RECORDS FOR THE TASK:
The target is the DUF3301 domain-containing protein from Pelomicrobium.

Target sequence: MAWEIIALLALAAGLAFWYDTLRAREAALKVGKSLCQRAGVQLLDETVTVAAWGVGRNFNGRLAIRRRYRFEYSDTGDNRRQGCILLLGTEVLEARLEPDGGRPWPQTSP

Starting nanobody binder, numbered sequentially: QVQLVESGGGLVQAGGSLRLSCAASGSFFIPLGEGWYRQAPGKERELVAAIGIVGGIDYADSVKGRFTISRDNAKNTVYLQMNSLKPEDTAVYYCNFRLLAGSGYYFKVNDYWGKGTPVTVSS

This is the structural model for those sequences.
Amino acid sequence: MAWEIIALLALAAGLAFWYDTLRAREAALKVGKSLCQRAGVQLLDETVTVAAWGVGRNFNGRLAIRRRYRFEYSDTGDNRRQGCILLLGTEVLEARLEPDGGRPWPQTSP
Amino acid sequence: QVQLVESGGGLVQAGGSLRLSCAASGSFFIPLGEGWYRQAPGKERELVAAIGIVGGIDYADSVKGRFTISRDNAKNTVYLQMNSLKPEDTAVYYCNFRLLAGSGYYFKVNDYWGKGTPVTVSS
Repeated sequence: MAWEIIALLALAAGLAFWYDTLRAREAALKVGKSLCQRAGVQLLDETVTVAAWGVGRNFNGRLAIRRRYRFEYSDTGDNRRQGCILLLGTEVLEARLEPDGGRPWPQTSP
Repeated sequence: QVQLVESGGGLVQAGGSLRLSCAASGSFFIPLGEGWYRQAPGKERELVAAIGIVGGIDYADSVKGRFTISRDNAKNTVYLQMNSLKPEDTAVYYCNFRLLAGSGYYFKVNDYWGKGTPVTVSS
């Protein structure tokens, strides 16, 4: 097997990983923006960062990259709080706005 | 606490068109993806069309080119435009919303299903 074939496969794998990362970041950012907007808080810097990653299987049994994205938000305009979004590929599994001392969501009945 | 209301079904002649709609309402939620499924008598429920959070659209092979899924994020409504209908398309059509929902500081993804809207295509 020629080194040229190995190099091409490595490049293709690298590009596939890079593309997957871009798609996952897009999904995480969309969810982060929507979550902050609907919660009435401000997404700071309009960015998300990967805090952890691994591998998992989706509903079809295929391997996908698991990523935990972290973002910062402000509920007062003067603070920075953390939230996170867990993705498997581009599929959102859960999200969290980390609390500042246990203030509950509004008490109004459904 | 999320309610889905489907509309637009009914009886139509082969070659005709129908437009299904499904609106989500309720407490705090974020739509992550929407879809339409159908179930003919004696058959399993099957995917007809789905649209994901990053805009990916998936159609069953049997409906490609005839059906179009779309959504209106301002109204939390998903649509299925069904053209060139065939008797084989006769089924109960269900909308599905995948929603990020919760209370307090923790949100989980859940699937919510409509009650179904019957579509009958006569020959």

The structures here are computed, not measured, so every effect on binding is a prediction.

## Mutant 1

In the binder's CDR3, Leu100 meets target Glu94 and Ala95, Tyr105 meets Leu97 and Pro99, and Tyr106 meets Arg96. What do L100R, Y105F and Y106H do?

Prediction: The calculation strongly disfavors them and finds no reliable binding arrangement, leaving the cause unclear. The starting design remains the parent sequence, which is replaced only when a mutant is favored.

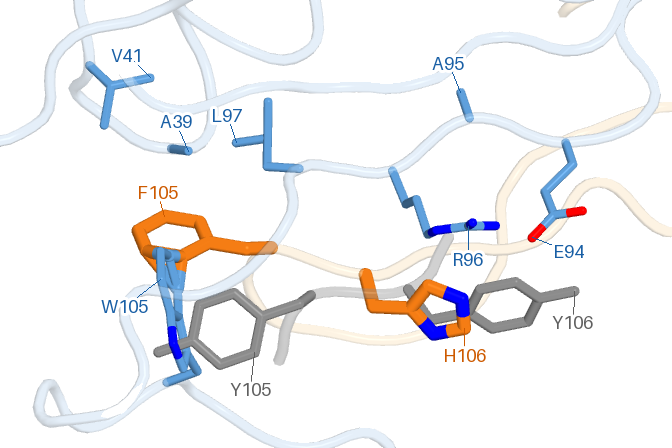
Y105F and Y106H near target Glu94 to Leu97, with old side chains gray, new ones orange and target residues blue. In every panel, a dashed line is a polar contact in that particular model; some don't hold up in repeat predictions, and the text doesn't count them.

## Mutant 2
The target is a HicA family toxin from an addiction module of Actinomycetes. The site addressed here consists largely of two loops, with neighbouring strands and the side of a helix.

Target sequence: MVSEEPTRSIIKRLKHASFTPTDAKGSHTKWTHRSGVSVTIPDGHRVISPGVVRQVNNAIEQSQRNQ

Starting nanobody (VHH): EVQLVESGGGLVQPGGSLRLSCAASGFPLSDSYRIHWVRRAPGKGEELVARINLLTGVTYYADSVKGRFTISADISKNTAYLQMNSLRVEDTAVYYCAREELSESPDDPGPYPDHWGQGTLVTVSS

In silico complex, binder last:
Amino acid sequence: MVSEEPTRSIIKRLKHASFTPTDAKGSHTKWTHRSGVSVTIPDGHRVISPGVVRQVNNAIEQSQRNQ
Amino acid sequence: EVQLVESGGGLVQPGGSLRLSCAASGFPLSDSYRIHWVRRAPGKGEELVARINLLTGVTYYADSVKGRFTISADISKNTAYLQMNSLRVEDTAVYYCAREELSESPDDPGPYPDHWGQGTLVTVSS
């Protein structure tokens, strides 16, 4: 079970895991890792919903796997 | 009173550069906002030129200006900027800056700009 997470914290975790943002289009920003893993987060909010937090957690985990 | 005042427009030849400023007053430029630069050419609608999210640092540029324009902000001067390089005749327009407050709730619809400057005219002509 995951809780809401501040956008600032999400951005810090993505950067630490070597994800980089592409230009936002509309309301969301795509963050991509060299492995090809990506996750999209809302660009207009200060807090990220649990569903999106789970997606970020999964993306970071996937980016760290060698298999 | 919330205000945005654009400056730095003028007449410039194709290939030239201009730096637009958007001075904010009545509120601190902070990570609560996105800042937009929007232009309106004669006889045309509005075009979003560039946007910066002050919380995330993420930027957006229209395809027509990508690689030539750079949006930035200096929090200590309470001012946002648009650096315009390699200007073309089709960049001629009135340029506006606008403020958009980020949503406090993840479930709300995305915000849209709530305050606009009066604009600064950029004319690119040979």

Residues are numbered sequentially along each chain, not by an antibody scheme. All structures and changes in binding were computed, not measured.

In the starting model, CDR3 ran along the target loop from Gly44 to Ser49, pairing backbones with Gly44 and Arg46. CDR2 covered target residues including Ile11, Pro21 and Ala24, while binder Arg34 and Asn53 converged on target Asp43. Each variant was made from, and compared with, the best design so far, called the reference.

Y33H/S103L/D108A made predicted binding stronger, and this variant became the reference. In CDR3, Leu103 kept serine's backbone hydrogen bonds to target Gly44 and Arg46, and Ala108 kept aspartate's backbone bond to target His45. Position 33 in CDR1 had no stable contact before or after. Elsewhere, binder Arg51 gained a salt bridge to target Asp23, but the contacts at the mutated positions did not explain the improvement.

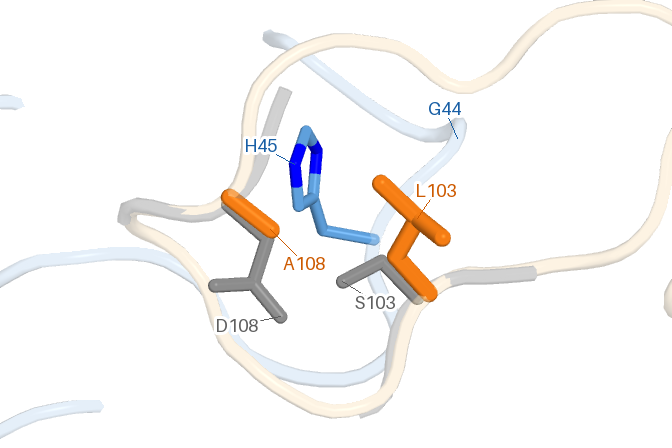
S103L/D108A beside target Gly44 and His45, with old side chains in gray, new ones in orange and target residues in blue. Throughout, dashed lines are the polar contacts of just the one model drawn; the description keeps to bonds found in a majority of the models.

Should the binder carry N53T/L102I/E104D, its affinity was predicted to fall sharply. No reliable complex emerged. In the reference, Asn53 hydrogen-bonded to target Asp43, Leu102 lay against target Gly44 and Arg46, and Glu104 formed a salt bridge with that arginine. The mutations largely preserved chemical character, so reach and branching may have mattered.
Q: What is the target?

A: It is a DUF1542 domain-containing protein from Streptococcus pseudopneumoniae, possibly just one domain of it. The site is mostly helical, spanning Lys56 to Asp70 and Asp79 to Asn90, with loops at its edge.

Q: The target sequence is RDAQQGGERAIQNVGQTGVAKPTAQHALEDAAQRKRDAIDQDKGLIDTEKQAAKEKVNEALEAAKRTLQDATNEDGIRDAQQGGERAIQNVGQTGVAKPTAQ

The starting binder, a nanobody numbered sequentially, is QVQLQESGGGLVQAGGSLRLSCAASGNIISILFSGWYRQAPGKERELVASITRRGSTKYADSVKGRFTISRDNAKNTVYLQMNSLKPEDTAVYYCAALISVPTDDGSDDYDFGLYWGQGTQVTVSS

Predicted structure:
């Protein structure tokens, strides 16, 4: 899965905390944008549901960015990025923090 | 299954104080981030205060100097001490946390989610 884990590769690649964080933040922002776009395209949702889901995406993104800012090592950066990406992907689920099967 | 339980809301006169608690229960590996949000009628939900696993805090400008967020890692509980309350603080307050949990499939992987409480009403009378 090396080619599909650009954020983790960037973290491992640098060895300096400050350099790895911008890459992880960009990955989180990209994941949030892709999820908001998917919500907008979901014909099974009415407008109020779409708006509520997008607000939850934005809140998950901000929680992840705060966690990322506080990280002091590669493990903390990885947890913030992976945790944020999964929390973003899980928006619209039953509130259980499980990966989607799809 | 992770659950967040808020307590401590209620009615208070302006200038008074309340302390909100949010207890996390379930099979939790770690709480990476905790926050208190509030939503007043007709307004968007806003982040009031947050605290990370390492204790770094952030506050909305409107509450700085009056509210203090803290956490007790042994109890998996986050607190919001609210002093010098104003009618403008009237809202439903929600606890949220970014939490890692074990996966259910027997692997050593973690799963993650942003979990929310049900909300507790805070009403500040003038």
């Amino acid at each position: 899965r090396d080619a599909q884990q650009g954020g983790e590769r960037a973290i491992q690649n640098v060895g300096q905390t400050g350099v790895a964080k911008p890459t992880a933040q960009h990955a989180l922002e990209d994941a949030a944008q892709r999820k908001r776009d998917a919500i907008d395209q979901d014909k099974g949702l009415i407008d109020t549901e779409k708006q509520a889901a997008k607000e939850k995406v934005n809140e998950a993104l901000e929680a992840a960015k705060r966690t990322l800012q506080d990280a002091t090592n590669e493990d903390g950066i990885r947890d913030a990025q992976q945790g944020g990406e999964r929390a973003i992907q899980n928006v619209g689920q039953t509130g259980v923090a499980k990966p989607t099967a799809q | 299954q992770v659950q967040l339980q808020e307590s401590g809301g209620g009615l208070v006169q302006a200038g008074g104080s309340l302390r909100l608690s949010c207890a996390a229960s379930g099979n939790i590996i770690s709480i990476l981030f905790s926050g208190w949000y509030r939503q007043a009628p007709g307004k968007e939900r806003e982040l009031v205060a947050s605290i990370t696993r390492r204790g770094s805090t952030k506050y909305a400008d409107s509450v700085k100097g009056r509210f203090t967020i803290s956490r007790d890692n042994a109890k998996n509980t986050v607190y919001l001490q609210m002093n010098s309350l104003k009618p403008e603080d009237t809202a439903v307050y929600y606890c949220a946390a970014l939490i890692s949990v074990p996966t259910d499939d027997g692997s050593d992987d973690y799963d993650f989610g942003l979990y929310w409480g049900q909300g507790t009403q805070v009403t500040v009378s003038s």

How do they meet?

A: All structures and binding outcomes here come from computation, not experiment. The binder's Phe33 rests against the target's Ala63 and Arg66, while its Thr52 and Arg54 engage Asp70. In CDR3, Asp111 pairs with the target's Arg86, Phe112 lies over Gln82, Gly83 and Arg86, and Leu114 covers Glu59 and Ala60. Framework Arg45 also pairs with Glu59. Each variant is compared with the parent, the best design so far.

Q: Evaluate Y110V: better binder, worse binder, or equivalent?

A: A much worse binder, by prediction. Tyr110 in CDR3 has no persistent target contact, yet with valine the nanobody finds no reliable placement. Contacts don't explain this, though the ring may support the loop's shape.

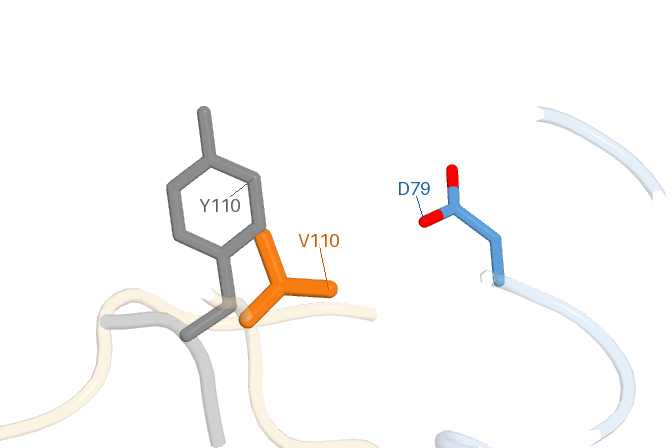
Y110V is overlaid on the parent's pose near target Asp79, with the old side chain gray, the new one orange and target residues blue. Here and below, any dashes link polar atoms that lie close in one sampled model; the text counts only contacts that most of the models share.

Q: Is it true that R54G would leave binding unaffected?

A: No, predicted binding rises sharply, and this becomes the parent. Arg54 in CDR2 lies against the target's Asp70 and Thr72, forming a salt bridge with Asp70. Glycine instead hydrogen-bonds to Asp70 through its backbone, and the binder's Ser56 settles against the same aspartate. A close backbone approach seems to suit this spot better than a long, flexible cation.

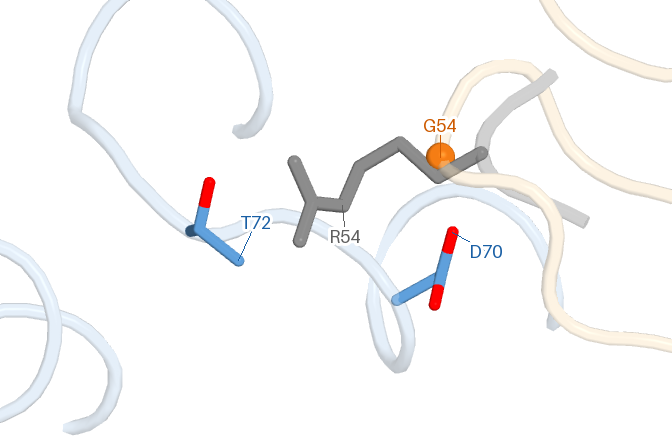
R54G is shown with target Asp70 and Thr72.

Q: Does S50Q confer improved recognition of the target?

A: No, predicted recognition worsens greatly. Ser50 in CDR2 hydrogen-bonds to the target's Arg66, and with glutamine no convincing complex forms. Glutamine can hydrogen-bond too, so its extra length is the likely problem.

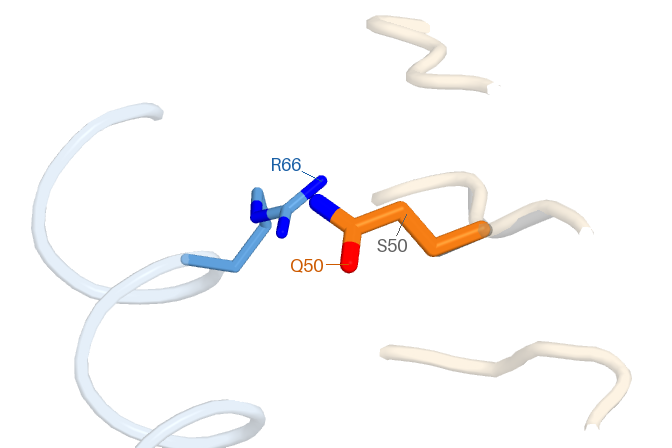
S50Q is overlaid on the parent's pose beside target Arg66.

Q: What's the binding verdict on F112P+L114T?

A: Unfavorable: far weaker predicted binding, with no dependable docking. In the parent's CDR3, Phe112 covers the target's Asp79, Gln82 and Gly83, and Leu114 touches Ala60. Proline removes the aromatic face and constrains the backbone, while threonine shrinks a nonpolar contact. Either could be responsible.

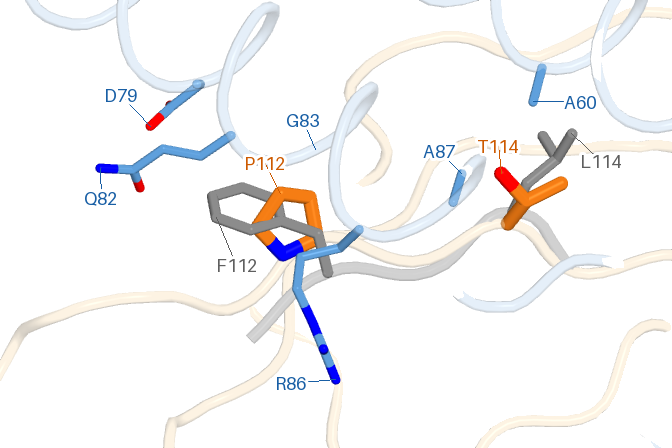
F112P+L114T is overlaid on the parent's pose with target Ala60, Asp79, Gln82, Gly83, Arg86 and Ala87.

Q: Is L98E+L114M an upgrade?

EXERCISE DIRECTIONS:
Leaving out the pictures, please output the lines in the entries above from the one with "Y110V is overlaid" through the one with "Q: What's the binding verdict on F112P+L114T?", exactly as they are.

OUTPUT BELOW:
Y110V is overlaid on the parent's pose near target Asp79, with the old side chain gray, the new one orange and target residues blue. Here and below, any dashes link polar atoms that lie close in one sampled model; the text counts only contacts that most of the models share.

Q: Is it true that R54G would leave binding unaffected?

A: No, predicted binding rises sharply, and this becomes the parent. Arg54 in CDR2 lies against the target's Asp70 and Thr72, forming a salt bridge with Asp70. Glycine instead hydrogen-bonds to Asp70 through its backbone, and the binder's Ser56 settles against the same aspartate. A close backbone approach seems to suit this spot better than a long, flexible cation.

R54G is shown with target Asp70 and Thr72.

Q: Does S50Q confer improved recognition of the target?

A: No, predicted recognition worsens greatly. Ser50 in CDR2 hydrogen-bonds to the target's Arg66, and with glutamine no convincing complex forms. Glutamine can hydrogen-bond too, so its extra length is the likely problem.

S50Q is overlaid on the parent's pose beside target Arg66.

Q: What's the binding verdict on F112P+L114T?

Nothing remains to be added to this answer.